In 2000, U.N. peacekeepers in the demilitarized area of Lebanon witnessed the kidnapping of three Israeli soldiers by Hezbollah terrorists, and did nothing. Well, not entirely; they did grab a camera to videotape the whole incident. After the kidnapping, the U.N. did not notify Israeli officials, and in fact, denied the very existence of the videotape. The only logical conclusion, says Heritage Foundation senior fellow Ariel Cohen, is that the "U.N. was complicit in the kidnapping of Israelis by one of the worst terrorist organizations on earth."

During the latest intifada, the U.N. itself has played a role in funding and facilitating the terrorist infrastructure, including in Jenin. The United Nations Relief and Works Agency (UNRWA) created the refugee camp in Jenin that produced fully 22 suicide bombers — more than one per month during the intifada. UNRWA also administers the schools in Jenin, which make Chinese reeducation camps look tame by comparison.

Palestinian students in Jenin are indoctrinated into Arafat's culture of death, taught that "Palestine" exists not only in the West Bank and Gaza, but also in all of Israel. This climate of seething anti-Semitism has been willfully and knowingly advanced by UNRWA, and is doubtless part of the reason terrorist outfits have been so successful in recruiting suicide bombers in Jenin.

The most enduring action by the U.N., however, has been its steadfast refusal to condemn the death to Israel clause of the Palestinian Liberation Organization's charter.

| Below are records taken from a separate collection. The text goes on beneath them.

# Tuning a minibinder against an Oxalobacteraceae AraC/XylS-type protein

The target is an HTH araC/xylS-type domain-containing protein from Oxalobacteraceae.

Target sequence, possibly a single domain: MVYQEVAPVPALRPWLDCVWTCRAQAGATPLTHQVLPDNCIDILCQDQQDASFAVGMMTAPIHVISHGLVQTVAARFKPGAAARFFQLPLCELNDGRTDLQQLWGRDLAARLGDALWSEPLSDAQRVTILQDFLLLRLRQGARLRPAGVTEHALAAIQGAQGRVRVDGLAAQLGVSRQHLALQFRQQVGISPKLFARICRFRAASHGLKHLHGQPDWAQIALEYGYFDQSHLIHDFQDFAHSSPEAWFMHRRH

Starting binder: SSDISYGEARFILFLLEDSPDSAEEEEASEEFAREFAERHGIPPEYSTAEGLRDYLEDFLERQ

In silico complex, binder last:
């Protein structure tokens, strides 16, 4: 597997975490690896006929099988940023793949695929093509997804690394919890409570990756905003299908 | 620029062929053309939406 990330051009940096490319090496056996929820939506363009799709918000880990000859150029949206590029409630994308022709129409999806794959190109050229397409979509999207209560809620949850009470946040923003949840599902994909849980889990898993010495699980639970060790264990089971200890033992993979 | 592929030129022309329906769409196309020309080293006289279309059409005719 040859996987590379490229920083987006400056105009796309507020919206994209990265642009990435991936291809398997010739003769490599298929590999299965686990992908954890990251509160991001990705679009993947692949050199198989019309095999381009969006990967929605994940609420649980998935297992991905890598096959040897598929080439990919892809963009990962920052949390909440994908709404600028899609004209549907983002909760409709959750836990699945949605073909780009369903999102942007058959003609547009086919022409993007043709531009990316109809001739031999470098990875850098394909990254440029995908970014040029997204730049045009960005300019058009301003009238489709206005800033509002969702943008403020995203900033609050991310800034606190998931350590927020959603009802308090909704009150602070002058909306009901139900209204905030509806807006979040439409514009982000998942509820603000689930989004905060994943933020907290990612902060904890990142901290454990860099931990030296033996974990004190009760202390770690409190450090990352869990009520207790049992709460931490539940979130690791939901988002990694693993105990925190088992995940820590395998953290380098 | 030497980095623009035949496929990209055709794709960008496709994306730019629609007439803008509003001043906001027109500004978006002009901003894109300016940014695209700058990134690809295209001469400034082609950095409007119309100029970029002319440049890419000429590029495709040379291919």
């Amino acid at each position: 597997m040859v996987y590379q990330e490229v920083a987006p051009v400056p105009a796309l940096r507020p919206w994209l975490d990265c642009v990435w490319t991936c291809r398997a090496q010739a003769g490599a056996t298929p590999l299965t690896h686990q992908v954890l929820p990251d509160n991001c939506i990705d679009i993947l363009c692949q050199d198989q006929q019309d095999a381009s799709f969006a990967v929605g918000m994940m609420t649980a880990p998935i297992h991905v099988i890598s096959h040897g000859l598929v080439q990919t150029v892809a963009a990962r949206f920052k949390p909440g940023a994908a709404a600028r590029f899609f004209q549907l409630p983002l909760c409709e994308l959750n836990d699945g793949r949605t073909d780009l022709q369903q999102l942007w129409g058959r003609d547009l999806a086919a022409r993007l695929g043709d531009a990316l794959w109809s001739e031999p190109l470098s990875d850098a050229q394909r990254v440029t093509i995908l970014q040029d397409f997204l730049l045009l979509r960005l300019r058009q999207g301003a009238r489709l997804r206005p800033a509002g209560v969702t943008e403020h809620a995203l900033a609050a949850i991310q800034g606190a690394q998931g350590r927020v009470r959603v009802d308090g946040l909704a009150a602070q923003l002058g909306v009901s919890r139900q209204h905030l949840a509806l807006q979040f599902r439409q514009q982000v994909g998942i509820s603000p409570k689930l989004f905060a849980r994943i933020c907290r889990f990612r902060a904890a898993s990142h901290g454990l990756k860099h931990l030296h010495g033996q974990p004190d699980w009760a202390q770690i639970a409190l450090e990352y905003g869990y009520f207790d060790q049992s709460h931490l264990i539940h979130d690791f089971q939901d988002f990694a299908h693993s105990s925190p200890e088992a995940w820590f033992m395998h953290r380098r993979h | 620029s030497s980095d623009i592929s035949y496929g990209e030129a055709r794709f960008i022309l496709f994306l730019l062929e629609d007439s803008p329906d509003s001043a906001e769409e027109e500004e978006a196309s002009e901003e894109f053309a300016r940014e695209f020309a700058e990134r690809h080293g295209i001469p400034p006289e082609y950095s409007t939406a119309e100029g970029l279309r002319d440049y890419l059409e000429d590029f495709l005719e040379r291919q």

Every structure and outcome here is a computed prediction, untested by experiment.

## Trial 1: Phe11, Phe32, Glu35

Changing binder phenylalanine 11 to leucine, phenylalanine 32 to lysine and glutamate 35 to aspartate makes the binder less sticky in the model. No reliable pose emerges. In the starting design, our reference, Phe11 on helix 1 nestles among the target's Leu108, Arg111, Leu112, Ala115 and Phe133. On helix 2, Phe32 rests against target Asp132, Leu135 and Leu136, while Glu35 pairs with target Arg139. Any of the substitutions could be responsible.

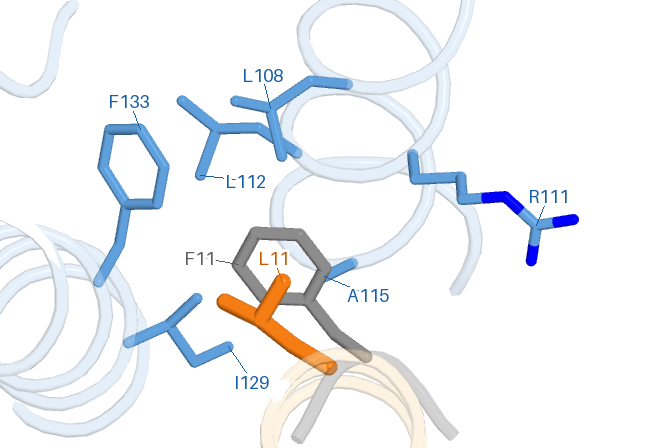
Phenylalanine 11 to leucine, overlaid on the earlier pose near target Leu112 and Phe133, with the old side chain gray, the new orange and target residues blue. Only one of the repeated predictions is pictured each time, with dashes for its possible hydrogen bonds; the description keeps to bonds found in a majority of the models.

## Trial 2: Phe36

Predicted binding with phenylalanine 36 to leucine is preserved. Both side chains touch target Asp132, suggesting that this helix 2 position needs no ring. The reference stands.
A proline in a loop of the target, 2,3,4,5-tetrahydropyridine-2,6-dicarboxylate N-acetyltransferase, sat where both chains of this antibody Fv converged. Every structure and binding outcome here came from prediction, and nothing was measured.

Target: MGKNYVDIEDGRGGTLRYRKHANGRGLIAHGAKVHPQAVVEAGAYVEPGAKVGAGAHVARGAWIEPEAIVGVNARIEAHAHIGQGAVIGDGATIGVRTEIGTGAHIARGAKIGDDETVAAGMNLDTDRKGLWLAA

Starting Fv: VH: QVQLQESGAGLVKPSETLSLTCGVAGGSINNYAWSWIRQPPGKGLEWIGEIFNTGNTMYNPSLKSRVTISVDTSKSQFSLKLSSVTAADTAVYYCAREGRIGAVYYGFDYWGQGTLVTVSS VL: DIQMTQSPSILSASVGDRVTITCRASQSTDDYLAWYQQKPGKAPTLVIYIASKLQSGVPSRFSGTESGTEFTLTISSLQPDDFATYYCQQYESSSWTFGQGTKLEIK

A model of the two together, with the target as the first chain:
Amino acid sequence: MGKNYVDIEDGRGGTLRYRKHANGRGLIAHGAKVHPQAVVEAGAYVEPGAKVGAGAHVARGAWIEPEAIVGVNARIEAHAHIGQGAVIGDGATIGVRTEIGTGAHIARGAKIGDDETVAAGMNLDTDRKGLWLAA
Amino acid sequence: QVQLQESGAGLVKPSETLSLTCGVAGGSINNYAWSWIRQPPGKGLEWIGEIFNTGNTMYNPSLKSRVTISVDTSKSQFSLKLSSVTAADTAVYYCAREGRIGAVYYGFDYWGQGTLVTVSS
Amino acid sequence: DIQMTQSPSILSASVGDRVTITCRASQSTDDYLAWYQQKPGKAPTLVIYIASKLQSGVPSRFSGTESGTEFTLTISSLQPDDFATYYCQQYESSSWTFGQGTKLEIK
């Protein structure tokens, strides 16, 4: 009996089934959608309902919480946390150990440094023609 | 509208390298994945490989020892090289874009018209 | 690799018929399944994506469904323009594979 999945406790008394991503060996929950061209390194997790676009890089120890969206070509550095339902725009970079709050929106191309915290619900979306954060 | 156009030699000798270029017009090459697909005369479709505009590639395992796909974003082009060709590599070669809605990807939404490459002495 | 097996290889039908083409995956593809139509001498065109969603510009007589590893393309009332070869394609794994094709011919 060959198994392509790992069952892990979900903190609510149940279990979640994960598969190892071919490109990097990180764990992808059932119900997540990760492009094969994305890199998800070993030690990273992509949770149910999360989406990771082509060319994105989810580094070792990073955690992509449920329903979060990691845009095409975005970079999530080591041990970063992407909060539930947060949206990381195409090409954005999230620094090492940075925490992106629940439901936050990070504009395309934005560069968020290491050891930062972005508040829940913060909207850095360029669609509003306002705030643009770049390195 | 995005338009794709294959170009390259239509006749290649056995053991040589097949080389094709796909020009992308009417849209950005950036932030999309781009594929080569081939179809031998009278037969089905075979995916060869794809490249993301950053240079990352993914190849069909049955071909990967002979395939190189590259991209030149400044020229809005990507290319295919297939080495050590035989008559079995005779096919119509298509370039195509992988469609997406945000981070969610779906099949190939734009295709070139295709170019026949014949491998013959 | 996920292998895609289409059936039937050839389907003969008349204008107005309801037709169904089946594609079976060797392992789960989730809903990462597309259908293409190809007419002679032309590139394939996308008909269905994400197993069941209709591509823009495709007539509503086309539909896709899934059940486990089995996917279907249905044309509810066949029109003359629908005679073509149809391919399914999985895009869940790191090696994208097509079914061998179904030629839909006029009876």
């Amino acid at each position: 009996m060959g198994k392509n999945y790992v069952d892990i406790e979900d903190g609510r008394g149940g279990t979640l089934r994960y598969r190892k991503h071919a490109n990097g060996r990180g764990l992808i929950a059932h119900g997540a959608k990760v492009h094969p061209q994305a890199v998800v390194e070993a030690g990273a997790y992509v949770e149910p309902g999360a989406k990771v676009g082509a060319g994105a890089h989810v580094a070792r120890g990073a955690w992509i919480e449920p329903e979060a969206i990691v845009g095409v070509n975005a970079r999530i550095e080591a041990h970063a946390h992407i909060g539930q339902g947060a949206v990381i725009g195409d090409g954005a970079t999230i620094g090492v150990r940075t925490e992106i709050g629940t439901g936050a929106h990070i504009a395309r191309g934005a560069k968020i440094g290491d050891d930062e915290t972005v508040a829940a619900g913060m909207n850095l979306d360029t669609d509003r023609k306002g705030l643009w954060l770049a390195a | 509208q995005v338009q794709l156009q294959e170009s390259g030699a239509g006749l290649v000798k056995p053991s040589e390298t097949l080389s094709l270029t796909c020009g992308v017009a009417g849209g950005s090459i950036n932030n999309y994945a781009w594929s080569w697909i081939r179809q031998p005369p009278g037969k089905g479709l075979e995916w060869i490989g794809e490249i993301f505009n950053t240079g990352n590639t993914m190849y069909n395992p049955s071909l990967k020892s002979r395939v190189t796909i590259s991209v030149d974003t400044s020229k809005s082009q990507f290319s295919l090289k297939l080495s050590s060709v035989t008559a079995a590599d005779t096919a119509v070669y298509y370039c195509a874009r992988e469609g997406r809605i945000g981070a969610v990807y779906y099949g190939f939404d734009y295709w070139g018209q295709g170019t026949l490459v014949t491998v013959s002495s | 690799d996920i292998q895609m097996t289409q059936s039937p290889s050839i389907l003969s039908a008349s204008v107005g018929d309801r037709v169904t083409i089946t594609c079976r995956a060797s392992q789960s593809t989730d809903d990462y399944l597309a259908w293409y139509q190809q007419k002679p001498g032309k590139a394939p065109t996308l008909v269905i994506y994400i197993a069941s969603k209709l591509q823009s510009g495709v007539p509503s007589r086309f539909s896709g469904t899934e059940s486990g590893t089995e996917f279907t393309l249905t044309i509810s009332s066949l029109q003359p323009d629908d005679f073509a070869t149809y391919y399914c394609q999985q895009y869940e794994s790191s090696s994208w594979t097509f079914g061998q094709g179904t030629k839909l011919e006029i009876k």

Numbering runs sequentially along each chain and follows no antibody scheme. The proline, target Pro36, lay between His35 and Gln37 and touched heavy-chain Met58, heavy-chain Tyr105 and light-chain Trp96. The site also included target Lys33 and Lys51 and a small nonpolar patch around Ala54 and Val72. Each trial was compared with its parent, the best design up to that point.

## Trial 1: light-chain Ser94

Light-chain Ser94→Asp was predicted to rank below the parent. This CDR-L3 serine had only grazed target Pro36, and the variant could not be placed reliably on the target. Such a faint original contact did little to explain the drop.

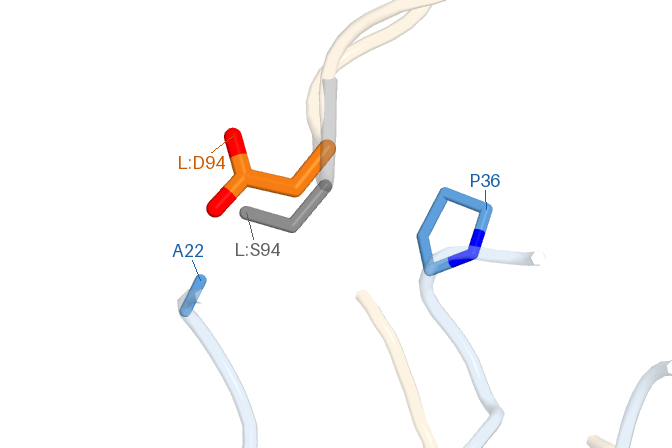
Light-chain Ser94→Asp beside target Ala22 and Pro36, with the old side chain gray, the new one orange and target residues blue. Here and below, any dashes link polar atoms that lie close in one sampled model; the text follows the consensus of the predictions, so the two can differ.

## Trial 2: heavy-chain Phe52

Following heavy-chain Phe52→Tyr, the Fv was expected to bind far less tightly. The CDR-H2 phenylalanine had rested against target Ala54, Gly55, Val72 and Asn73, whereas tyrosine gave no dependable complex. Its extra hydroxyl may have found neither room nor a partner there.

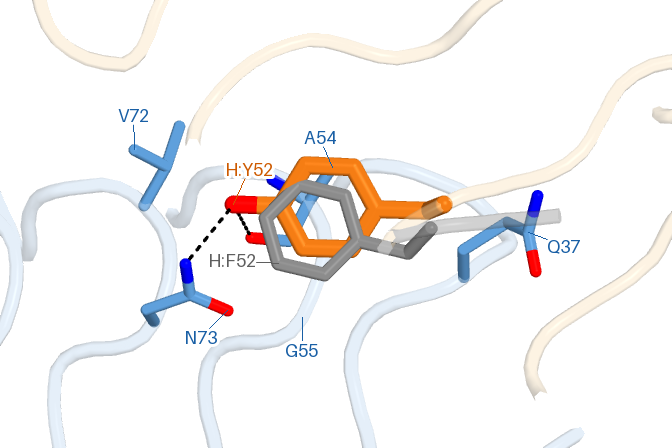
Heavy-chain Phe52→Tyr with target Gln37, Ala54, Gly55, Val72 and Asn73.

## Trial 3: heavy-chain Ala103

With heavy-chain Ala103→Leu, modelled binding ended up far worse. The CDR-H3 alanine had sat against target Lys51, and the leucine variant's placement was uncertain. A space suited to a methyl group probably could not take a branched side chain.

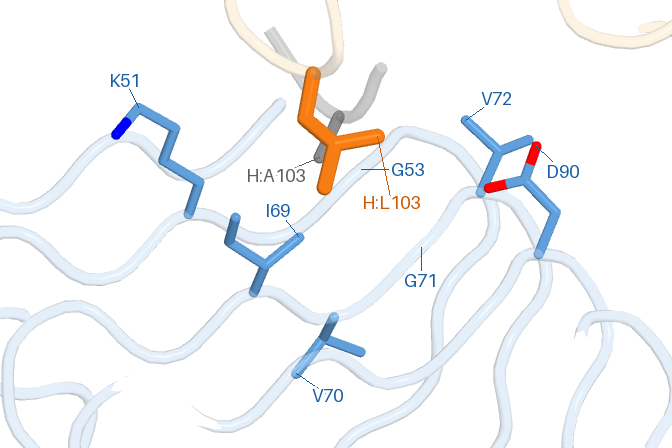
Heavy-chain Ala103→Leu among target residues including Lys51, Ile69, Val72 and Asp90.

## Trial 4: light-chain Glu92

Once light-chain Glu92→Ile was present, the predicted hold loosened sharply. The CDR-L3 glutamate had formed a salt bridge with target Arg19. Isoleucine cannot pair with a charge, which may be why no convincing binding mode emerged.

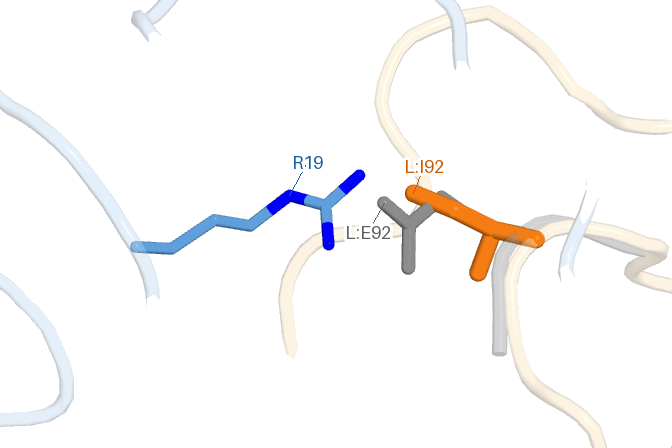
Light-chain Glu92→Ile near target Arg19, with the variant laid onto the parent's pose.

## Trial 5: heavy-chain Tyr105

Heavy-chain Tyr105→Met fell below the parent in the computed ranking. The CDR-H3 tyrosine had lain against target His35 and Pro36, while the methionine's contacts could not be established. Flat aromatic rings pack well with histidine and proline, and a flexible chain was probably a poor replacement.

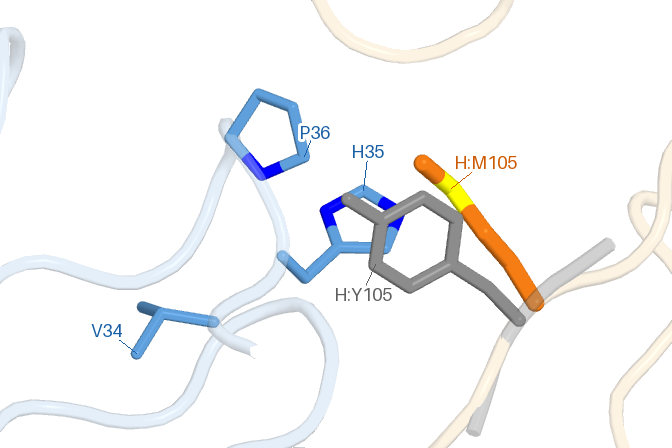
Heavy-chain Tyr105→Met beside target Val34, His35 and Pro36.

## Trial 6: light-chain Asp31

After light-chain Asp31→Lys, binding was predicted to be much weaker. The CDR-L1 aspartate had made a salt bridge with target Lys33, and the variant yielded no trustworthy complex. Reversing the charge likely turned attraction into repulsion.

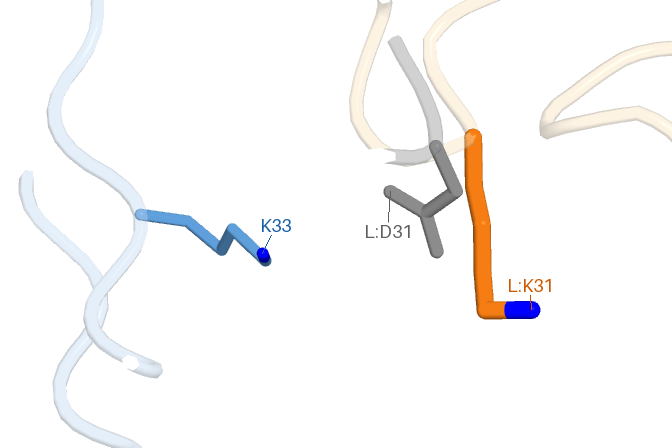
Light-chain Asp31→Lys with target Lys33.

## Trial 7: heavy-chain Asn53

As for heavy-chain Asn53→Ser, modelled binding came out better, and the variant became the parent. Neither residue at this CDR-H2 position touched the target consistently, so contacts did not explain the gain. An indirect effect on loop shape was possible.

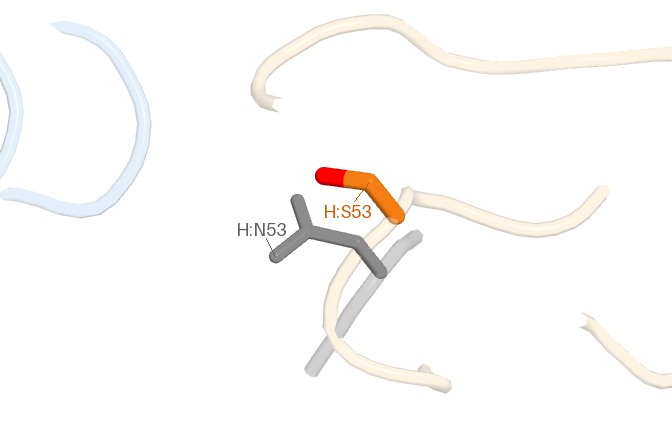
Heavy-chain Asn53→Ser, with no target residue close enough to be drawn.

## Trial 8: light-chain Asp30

In the same Oslo agreement that called for the creation of the Palestinian Authority and Palestinian National Council (PNC), the PNC was given a May, 1996 deadline for repealing, among other sections, Article 15 of the Palestinian National Charter, which calls for all Arab nations to support an "armed revolution" to achieve the "elimination" of the state of Israel.

In a cunning political move, the PNC in April of 1996 voted to change the charter. While Arafat told the world and the U.N. that this meant the death to Israel clause had been scrapped, the council literally voted only to change the charter at some time in the future, without specifying which changes would be made, or by what deadline. The PNC action did not even reference the offending language, let alone make any actual changes to any of the various articles that deny Israel's right to exist or support armed struggle to "liberate" Israel from Jewish rule.

"Arafat has been like Lucy with the football, treating the rest of the world as Charlie Brown. He and the PNC keep telling everyone they've changed the charter, without actually changing it," notes former CIA director Jim Woolsey.

Though the motive for Palestinian terrorism — the destruction of Israel — is clear, the U.N. remains blissfully ignorant, and instead incessantly focuses its attention on the democratic Jewish state.

When the U.N. relentlessly hounds Israel in the coming months while remaining eerily silent about homicide bombings, outrage, and not surprise, should be the appropriate response.